Author: Ellie Rose Mattoon
Source: Cell Press
Contact: Ellie Rose Mattoon – Cell Press
Image: The image is credited to Neuroscience News

Original Research: Open access.
Schizophrenia-associated somatic copy number variants from 12,834 cases reveal recurrent NRXN1 and ABCB11 disruptions” by Chris Walsh et al. Cell Genomics


Abstract

Schizophrenia-associated somatic copy number variants from 12,834 cases reveal recurrent NRXN1 and ABCB11 disruptions

While germline copy-number variants (CNVs) contribute to schizophrenia (SCZ) risk, the contribution of somatic CNVs (sCNVs)—present in some but not all cells—remains unknown.

We identified sCNVs using blood-derived genotype arrays from 12,834 SCZ cases and 11,648 controls, filtering sCNVs at loci recurrently mutated in clonal blood disorders.

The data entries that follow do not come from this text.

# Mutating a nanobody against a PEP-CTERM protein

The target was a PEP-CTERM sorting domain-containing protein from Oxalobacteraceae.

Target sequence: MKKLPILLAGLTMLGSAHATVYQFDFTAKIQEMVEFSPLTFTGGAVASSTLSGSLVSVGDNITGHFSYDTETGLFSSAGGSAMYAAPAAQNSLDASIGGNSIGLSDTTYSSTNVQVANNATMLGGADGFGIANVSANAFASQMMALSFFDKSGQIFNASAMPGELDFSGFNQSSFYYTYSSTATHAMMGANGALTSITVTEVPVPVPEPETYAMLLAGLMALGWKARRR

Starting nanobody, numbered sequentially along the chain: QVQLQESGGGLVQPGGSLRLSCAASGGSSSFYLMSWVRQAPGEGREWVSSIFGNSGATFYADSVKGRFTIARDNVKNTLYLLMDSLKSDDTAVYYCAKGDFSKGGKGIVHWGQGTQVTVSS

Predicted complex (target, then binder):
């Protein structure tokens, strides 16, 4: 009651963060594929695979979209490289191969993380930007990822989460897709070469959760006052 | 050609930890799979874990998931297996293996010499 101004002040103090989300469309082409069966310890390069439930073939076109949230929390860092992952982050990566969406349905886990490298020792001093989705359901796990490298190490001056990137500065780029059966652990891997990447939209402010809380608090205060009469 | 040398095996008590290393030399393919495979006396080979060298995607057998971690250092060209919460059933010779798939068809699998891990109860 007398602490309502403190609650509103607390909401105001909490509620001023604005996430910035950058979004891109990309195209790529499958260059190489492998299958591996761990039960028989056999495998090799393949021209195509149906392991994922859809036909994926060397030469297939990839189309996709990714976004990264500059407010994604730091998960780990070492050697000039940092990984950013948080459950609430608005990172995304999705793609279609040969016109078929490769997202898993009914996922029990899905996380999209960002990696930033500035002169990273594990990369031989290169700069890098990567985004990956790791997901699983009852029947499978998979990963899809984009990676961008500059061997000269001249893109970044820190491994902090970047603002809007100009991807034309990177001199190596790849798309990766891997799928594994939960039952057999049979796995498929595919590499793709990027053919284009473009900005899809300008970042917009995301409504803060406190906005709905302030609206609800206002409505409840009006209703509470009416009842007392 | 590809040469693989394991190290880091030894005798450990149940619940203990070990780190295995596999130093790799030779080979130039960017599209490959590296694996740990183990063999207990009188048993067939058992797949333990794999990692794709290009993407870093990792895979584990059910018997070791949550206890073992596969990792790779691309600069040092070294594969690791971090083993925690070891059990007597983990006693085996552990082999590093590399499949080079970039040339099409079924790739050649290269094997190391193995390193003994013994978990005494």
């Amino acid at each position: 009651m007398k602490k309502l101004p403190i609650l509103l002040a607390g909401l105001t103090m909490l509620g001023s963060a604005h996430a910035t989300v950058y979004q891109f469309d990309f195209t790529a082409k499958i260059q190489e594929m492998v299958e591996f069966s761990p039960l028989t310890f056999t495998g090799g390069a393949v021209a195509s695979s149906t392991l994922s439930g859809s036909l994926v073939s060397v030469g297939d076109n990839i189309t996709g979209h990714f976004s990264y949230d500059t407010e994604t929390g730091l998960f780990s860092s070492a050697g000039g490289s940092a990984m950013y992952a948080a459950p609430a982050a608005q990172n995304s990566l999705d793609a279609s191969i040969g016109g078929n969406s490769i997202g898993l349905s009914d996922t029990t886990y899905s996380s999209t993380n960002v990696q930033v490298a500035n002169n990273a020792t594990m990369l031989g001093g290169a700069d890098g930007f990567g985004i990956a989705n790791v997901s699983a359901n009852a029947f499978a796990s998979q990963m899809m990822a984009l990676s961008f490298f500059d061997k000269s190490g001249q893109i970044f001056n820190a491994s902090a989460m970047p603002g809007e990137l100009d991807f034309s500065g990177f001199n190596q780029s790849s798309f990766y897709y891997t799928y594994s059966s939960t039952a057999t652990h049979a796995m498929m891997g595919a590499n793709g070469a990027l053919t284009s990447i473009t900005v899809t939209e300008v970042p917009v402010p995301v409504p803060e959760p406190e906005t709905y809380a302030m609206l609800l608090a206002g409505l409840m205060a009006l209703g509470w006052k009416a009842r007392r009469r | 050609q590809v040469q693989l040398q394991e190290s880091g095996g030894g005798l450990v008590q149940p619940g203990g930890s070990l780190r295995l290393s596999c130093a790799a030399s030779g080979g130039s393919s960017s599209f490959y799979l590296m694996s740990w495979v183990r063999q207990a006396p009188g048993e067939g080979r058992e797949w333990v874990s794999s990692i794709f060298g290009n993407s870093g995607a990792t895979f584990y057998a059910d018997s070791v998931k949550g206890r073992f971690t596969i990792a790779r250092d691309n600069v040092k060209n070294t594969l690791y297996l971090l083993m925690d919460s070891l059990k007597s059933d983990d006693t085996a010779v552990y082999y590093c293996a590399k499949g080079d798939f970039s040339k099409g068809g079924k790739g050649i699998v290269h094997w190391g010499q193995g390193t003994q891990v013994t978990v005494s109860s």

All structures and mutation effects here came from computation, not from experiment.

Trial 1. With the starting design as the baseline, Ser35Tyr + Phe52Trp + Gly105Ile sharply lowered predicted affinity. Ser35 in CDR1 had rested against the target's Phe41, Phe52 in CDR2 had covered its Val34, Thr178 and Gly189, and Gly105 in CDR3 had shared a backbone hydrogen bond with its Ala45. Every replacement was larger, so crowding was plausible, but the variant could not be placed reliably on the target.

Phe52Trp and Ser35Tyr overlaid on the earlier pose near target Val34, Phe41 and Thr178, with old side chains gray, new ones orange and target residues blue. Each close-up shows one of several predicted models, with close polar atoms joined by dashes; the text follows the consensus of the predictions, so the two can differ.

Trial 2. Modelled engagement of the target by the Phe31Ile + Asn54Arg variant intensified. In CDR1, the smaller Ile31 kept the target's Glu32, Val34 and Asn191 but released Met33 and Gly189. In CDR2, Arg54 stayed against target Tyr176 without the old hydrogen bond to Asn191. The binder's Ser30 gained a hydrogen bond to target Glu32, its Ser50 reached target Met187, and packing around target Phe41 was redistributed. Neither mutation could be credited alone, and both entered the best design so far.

Likely early-developmental sCNVs were more common in cases (0.91%) than controls (0.51%, p = 2.68e−4), with recurrent somatic deletions of exons 1–5 of the NRXN1 gene in five SCZ cases. Hi-C maps revealed ectopic, allele-specific loops forming between a potential cryptic promoter and non-coding cis-regulatory elements upon 5′ deletions in NRXN1.

We also observed recurrent intragenic deletions of ABCB11, encoding a transporter implicated in anti-psychotic response, in five treatment-resistant SCZ cases and showed that ABCB11 is specifically enriched in neurons forming mesocortical and mesolimbic dopaminergic projections.

Our results indicate potential roles of sCNVs in SCZ risk.